(Beginning of Information supplied)

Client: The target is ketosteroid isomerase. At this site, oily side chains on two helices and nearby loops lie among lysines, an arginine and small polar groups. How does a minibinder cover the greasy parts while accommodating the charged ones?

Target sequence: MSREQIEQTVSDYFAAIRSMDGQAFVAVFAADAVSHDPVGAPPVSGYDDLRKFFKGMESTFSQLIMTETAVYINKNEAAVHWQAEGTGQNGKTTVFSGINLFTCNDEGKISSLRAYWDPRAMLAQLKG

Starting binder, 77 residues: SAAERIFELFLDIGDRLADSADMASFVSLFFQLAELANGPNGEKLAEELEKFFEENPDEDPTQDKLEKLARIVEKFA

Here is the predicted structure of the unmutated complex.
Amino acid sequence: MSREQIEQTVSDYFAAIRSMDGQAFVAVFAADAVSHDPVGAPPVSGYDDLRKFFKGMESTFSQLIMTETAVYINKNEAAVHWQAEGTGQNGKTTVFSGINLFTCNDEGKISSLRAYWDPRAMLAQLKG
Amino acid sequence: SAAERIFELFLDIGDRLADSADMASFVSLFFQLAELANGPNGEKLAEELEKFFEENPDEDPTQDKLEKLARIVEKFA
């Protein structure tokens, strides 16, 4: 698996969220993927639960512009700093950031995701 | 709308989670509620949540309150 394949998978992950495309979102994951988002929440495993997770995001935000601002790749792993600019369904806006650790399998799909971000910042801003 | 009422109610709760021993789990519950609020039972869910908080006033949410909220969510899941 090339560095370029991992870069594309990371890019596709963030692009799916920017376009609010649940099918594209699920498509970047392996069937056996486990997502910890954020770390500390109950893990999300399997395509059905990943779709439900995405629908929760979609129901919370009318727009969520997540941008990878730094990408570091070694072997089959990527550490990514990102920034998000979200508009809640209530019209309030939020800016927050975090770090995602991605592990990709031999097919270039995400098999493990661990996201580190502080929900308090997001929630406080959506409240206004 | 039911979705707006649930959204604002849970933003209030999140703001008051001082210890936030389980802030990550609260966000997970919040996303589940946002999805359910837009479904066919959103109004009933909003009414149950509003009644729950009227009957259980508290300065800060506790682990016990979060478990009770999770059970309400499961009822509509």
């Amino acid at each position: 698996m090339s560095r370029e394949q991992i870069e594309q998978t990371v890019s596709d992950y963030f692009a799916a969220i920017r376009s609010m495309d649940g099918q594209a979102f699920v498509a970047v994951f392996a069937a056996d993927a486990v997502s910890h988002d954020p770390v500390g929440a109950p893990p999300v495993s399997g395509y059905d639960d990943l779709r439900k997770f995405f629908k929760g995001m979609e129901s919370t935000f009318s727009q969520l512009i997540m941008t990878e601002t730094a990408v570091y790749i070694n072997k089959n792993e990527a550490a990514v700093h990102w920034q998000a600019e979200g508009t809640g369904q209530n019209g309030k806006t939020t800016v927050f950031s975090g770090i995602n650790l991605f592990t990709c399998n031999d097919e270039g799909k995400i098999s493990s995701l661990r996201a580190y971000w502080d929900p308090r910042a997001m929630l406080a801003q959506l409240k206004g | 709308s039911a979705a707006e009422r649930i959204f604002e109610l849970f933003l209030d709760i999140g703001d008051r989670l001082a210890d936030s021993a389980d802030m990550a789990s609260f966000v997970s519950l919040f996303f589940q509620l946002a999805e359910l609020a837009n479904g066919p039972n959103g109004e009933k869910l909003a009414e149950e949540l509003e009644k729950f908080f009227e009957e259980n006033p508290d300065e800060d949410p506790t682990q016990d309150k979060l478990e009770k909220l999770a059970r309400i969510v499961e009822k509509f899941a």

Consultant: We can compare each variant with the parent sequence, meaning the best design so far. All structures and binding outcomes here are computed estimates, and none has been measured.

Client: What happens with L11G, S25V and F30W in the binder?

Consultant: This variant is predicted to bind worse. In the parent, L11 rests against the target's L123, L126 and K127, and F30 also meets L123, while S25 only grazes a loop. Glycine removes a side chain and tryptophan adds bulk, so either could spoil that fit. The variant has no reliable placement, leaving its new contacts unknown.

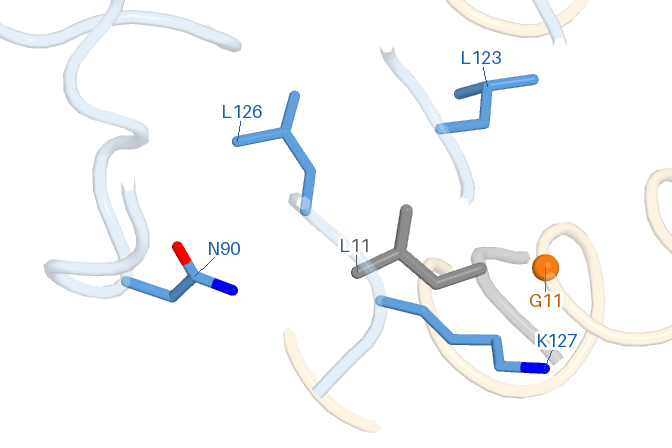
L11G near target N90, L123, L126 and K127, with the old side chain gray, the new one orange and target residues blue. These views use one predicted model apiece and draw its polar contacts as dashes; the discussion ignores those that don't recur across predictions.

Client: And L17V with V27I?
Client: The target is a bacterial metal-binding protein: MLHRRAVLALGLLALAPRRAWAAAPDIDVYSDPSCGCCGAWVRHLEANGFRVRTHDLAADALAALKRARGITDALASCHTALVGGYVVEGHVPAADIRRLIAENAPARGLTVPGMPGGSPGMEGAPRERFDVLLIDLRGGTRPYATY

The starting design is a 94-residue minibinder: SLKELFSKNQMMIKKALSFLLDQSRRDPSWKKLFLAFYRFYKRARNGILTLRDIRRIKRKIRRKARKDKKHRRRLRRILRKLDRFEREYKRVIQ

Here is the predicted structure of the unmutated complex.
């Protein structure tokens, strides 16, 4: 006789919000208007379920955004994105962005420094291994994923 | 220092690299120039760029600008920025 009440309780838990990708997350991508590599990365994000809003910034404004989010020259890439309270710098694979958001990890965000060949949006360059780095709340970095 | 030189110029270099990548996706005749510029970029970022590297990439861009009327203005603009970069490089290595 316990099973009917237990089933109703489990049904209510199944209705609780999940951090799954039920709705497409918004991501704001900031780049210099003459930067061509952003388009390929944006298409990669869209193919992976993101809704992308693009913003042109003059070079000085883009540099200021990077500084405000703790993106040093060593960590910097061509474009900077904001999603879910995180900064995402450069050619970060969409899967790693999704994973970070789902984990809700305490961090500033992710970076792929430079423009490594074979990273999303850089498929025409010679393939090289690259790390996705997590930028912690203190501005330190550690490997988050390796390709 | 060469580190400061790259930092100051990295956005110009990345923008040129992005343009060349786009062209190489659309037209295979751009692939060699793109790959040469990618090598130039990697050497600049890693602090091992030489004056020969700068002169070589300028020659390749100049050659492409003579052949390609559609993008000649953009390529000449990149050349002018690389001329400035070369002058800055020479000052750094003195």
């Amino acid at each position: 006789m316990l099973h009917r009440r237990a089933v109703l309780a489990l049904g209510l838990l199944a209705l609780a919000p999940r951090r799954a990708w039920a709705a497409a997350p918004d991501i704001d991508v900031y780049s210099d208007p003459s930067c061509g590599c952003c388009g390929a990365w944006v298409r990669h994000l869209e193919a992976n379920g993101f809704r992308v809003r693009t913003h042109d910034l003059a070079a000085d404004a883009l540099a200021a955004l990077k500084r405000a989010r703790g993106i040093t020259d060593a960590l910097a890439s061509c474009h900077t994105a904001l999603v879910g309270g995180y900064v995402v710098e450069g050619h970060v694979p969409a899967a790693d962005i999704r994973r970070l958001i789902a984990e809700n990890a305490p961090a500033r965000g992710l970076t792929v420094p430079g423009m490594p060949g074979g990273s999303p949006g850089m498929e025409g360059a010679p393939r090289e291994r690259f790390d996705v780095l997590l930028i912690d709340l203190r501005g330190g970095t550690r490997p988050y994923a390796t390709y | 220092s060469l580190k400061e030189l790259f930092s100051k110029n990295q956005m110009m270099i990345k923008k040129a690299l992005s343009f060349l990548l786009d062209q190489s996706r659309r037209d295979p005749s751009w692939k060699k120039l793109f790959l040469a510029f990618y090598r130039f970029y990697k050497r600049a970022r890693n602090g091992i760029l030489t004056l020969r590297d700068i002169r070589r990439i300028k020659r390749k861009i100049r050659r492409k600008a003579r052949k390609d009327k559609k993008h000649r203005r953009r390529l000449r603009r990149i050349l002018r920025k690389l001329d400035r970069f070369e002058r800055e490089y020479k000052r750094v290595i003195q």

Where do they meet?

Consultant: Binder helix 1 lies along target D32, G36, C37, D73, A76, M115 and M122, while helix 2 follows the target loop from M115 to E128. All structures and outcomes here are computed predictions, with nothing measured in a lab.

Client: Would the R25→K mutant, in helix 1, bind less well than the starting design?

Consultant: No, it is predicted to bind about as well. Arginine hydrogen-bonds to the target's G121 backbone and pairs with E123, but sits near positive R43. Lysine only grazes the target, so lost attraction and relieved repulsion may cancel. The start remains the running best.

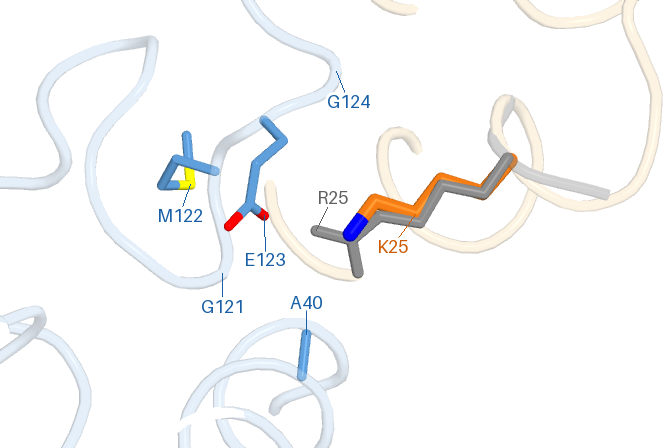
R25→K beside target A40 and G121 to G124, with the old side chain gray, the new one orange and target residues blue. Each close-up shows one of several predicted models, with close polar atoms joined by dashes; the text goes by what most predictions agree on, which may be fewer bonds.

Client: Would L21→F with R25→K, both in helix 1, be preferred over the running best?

(End of Information supplied)

**What you are asked to do**. Please return each line of the listing above that contains "measured".

**Reply**.
Consultant: We can compare each variant with the parent sequence, meaning the best design so far. All structures and binding outcomes here are computed estimates, and none has been measured.
Consultant: Binder helix 1 lies along target D32, G36, C37, D73, A76, M115 and M122, while helix 2 follows the target loop from M115 to E128. All structures and outcomes here are computed predictions, with nothing measured in a lab.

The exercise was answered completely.